Use my request: find what is the fundamental difference, as the filter. By the way, I truncate the text… I am interested in triggering something in you… You can read the original Monday Morning Memo here

1967 – A little boy leaned on his elbows in front of a black-and-white TV in Broken Arrow, Oklahoma, unaware that Walt Disney was dead.

How could he be dead? I was watching him on TV.

Looking right into my eyes, Walt told me about his purchase of 43 square miles of Central Florida, an area twice the size of the island of Manhattan, and his plan to build there an Experimental Prototype Community of Tomorrow (EPCOT.)

He was standing in a Hollywood film studio in front of a floor-to-ceiling map of his Florida project when he said,

“Welcome to a little bit of Florida here in California.
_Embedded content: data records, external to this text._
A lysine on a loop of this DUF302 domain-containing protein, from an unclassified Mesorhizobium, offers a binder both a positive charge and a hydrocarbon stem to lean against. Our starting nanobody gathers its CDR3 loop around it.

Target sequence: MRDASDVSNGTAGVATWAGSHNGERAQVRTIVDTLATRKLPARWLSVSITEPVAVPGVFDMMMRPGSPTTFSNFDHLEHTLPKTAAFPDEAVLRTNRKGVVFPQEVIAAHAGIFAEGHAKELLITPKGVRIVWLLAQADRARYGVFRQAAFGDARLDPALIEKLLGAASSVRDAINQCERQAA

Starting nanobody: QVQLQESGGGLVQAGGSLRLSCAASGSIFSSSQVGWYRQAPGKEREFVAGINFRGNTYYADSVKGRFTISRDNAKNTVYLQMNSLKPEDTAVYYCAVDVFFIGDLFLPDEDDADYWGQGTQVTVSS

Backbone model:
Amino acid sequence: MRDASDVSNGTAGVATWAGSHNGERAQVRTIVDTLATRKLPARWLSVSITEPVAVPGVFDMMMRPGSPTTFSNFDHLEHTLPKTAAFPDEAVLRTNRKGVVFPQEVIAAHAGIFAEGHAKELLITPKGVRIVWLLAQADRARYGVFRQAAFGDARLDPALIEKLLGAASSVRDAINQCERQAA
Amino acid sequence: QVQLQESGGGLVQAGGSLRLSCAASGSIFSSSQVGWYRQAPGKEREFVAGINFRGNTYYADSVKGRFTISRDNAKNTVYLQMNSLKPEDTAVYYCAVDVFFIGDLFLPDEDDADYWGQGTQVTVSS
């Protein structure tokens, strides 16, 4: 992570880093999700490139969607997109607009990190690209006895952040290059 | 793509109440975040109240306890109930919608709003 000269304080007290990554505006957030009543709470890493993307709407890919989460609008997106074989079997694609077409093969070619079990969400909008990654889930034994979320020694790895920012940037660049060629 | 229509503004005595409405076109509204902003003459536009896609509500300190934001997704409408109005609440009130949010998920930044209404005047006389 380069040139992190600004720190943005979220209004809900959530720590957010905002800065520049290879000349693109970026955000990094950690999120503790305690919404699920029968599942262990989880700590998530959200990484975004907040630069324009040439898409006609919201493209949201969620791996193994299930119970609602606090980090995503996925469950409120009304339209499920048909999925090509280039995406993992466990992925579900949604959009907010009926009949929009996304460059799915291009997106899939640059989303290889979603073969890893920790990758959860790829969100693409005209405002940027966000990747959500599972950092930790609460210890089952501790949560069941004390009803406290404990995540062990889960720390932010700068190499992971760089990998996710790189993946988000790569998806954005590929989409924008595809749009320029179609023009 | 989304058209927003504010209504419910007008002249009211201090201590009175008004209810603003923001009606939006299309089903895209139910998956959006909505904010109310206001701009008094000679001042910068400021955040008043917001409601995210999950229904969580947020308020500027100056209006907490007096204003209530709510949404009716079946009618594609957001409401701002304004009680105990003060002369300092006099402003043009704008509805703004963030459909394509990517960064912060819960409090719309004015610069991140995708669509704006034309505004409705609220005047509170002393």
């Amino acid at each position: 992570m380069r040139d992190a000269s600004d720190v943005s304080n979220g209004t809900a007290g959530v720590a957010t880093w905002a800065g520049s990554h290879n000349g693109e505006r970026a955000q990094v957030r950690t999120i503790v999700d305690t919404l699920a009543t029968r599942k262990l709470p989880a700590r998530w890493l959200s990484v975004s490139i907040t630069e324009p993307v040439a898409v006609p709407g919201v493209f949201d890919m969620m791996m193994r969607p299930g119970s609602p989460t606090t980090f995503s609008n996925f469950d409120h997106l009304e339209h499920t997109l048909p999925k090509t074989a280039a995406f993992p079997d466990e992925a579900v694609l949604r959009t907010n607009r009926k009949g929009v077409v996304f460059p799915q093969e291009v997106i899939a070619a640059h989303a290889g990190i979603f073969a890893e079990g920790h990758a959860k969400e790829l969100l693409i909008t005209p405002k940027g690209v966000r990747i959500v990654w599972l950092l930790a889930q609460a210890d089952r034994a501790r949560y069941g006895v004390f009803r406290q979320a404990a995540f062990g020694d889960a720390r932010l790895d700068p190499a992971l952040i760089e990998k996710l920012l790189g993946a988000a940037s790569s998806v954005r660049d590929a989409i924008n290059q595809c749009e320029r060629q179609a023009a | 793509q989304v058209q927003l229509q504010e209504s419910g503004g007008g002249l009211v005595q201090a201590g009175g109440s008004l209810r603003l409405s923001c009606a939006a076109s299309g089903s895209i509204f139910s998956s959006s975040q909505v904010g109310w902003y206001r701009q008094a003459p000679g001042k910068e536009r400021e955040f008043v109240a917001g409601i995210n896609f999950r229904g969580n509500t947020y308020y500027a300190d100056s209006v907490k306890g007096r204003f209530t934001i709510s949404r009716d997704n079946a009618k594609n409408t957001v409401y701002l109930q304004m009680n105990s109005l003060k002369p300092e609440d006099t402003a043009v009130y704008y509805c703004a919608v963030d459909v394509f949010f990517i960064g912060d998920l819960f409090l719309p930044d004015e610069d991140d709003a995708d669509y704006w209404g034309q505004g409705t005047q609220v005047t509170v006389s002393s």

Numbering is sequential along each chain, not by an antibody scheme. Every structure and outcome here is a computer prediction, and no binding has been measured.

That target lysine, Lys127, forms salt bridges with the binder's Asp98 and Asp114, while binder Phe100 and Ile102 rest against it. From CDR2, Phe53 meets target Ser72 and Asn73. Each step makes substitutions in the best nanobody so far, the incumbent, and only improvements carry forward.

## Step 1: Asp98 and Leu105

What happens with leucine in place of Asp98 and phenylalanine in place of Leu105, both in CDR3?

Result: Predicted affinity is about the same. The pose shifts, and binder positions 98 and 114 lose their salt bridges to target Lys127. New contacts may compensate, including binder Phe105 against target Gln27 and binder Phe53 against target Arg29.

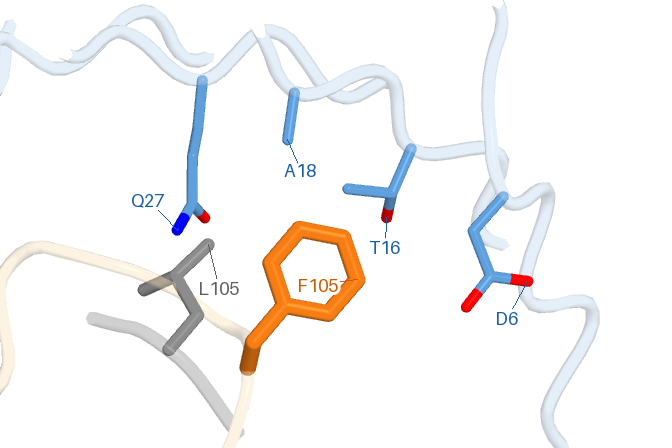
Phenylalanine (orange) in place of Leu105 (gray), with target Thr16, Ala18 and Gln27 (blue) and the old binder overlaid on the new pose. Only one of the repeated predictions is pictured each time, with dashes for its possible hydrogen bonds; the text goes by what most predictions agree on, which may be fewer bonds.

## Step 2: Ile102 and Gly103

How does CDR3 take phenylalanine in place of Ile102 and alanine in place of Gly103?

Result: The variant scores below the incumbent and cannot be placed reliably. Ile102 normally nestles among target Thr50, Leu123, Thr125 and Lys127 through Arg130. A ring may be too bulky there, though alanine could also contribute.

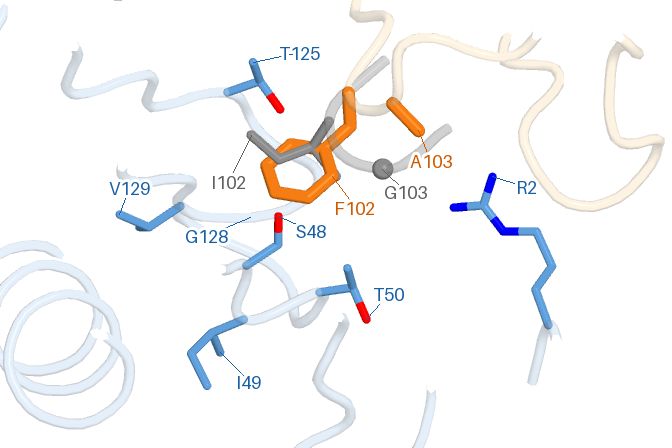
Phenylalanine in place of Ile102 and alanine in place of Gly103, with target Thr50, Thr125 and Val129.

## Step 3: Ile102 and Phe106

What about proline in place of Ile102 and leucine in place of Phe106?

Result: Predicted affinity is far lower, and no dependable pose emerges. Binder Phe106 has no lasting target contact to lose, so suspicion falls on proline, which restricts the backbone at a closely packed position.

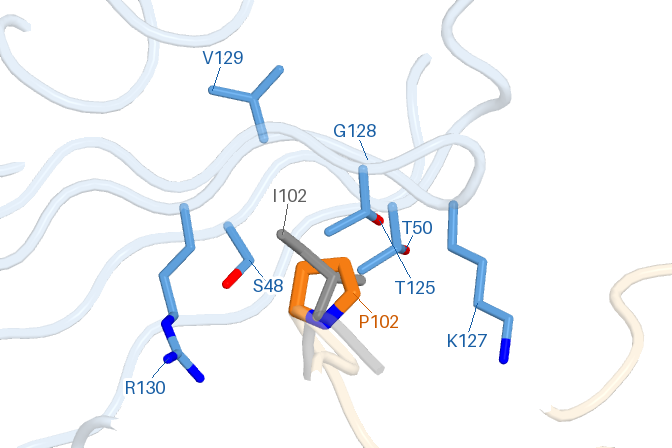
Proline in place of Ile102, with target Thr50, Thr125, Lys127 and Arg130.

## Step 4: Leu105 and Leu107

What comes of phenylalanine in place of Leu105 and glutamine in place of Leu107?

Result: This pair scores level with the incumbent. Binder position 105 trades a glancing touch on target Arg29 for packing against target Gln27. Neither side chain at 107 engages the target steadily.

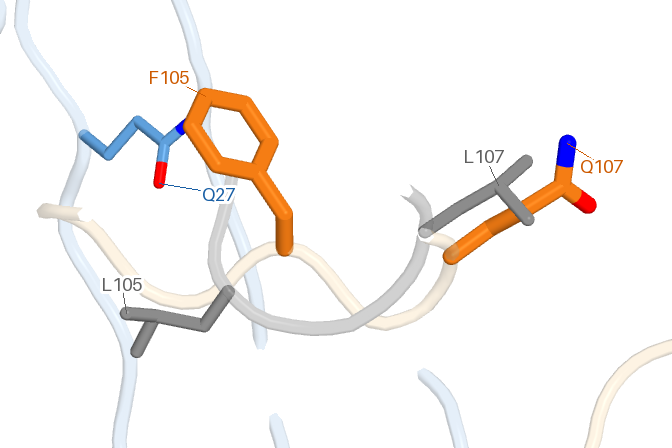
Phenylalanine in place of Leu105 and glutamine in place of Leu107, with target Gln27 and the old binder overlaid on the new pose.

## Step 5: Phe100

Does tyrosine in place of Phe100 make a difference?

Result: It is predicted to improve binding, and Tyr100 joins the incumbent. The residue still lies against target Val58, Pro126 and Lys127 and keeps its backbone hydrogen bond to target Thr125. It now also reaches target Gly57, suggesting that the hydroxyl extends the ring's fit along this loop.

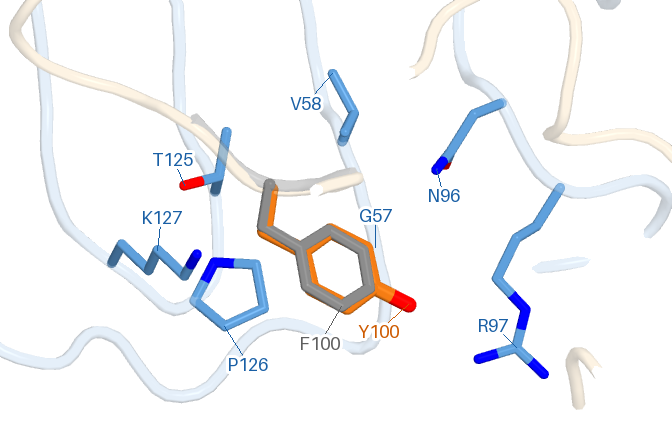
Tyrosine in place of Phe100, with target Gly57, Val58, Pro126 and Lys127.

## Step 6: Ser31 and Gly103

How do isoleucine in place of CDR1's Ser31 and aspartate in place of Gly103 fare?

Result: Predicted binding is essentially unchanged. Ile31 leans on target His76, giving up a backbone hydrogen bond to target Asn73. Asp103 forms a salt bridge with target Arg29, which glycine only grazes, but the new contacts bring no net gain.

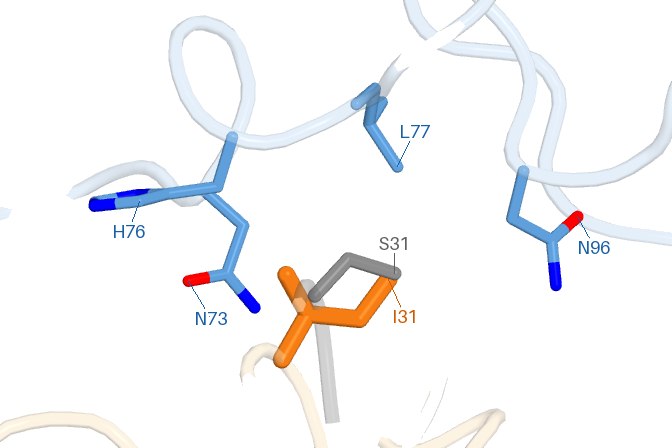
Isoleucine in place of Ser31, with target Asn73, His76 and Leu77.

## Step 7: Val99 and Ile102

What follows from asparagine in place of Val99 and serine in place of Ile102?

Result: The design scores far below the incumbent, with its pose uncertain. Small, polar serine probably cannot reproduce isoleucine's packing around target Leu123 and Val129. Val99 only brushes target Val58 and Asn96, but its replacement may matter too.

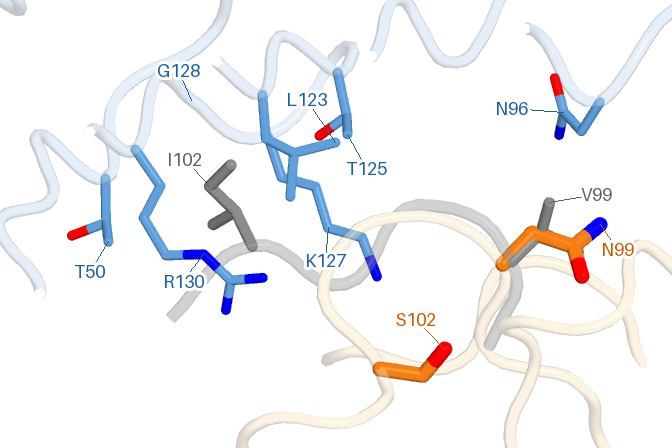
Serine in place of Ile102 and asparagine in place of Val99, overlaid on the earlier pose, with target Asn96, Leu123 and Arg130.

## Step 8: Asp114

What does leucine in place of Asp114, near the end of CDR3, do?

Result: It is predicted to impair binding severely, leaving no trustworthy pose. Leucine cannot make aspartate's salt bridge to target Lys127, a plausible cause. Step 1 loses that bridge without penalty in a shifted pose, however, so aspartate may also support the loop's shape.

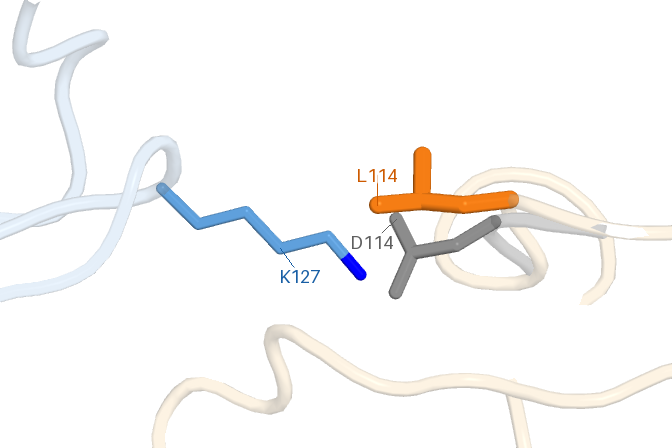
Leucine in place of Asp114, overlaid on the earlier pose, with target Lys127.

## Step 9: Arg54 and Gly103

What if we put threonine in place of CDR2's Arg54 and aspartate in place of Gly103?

This is where the early planning is taking place for our so-called Disney World Project. Now, the purpose of this film is to bring you up to date about some of the plans for Disney World.”

A little later, he said,

“The sketches and plans you will see today are simply a starting point, our first overall thinking about Disney World. Everything in this room may change time and time again as we move ahead, but the basic philosophy of what we’re planning for Disney World is going to remain very much as it is right now…”

That was the part I never forgot:

Walt Disney knew his plan would evolve into something different than he imagined.

Eighteen years ago Princess Pennie decided to buy some land and build a non-profit school for entrepreneurs, storytellers, and educators. We knew it would have a classroom tower with a library mezzanine and on-campus housing so that students wouldn’t have to sleep in hotel rooms.

Everything else was an afterthought.

Chapel Dulcinea… The Crowded Barrel whiskey distillery.* And we could never have dreamed that Wizard Academy’s YouTube channel, The Whiskey Vault, would become the #1 whiskey-review channel on earth.

We couldn’t have imagined it because streaming, online video did not exist in the year 2000.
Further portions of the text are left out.